» **About this task**: The data below holds a line containing "Tyrosine in place of heavy-chain His99, near" and a line containing "Trial 3 combined"; please quote exactly those two lines and every line between them, and nothing else.

Stored dataset items
* * * * * * * * *
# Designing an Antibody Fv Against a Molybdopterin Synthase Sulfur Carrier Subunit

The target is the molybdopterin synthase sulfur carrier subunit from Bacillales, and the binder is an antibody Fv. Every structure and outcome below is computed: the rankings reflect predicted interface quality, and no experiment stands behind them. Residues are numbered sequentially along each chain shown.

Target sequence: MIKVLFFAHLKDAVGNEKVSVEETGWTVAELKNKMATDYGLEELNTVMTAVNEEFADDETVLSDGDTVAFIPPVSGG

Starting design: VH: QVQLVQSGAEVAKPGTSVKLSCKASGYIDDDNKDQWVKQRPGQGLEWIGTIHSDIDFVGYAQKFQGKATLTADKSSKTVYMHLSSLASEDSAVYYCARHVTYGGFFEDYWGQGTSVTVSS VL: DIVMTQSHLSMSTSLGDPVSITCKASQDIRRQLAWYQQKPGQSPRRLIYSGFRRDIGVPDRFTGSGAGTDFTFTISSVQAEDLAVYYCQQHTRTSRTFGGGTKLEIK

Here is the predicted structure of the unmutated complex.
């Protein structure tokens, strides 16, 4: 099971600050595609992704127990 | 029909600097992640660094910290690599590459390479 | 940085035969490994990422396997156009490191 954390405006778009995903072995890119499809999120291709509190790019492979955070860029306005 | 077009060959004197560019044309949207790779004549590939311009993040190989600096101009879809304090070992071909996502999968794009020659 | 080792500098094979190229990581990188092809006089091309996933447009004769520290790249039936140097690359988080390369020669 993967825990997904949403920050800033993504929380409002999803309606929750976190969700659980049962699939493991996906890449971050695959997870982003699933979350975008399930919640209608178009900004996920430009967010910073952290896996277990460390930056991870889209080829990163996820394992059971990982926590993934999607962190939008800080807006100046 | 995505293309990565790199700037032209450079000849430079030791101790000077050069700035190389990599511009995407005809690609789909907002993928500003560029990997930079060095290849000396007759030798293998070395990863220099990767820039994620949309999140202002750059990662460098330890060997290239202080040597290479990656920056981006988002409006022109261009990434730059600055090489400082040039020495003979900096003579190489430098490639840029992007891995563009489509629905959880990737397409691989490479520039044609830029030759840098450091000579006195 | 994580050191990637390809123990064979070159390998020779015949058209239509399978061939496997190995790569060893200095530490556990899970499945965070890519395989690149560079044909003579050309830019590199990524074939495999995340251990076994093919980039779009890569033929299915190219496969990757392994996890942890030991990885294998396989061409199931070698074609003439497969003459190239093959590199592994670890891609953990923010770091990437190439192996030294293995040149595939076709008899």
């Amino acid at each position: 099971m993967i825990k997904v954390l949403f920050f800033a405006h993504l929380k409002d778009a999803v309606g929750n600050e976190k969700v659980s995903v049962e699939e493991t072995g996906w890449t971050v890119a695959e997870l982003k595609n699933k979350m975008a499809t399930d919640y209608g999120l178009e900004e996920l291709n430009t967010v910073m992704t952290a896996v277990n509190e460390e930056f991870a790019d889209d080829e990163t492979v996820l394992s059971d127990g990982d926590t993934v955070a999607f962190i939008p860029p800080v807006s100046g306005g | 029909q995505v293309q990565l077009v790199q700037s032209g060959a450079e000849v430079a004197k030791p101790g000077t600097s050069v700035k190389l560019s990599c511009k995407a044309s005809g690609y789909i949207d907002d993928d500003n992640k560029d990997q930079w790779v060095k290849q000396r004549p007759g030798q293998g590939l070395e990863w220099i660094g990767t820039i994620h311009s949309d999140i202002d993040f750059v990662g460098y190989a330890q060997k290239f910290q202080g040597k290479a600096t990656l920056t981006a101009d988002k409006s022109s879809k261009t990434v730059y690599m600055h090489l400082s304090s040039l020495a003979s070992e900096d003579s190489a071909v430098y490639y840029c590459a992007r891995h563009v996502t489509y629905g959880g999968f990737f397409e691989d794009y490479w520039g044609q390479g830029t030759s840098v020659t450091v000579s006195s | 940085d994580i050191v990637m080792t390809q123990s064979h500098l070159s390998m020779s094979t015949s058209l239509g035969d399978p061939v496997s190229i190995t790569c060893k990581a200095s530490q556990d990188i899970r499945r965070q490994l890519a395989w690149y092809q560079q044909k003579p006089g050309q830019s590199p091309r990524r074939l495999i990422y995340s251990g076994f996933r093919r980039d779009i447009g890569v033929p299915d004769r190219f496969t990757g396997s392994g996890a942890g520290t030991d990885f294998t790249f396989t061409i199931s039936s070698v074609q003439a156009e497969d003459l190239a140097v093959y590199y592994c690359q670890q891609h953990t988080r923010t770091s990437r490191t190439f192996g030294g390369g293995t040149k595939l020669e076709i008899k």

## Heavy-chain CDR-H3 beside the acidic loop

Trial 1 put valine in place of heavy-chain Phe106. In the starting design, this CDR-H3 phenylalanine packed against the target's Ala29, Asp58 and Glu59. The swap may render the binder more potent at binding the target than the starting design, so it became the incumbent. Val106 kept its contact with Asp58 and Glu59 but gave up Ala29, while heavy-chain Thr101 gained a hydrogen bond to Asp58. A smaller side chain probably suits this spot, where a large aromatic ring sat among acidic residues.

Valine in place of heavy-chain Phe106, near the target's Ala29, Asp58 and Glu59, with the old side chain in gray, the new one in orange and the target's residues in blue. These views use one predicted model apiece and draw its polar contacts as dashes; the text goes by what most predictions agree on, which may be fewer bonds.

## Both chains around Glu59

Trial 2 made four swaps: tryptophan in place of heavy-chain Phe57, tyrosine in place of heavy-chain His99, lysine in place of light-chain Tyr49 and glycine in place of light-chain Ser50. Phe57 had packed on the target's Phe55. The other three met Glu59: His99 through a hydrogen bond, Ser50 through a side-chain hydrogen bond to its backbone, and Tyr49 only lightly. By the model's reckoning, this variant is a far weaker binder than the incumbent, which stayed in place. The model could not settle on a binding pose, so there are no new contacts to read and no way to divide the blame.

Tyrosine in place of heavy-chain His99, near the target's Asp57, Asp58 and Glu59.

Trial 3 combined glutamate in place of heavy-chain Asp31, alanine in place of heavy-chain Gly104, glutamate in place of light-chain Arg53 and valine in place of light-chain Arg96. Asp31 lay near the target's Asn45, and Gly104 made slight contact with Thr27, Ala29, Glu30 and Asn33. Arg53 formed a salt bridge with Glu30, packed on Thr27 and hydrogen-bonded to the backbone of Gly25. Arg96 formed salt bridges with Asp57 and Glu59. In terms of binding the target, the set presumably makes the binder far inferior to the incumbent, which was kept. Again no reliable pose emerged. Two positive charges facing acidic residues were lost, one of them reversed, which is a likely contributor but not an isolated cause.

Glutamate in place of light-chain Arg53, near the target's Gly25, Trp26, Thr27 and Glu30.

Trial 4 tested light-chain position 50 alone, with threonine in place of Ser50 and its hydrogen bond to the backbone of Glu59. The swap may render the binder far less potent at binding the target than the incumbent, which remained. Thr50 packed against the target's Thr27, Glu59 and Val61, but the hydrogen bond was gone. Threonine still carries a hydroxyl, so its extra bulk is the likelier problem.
* * * * * * * * *
» **Finished task**:
Tyrosine in place of heavy-chain His99, near the target's Asp57, Asp58 and Glu59.

Trial 3 combined glutamate in place of heavy-chain Asp31, alanine in place of heavy-chain Gly104, glutamate in place of light-chain Arg53 and valine in place of light-chain Arg96. Asp31 lay near the target's Asn45, and Gly104 made slight contact with Thr27, Ala29, Glu30 and Asn33. Arg53 formed a salt bridge with Glu30, packed on Thr27 and hydrogen-bonded to the backbone of Gly25. Arg96 formed salt bridges with Asp57 and Glu59. In terms of binding the target, the set presumably makes the binder far inferior to the incumbent, which was kept. Again no reliable pose emerged. Two positive charges facing acidic residues were lost, one of them reversed, which is a likely contributor but not an isolated cause.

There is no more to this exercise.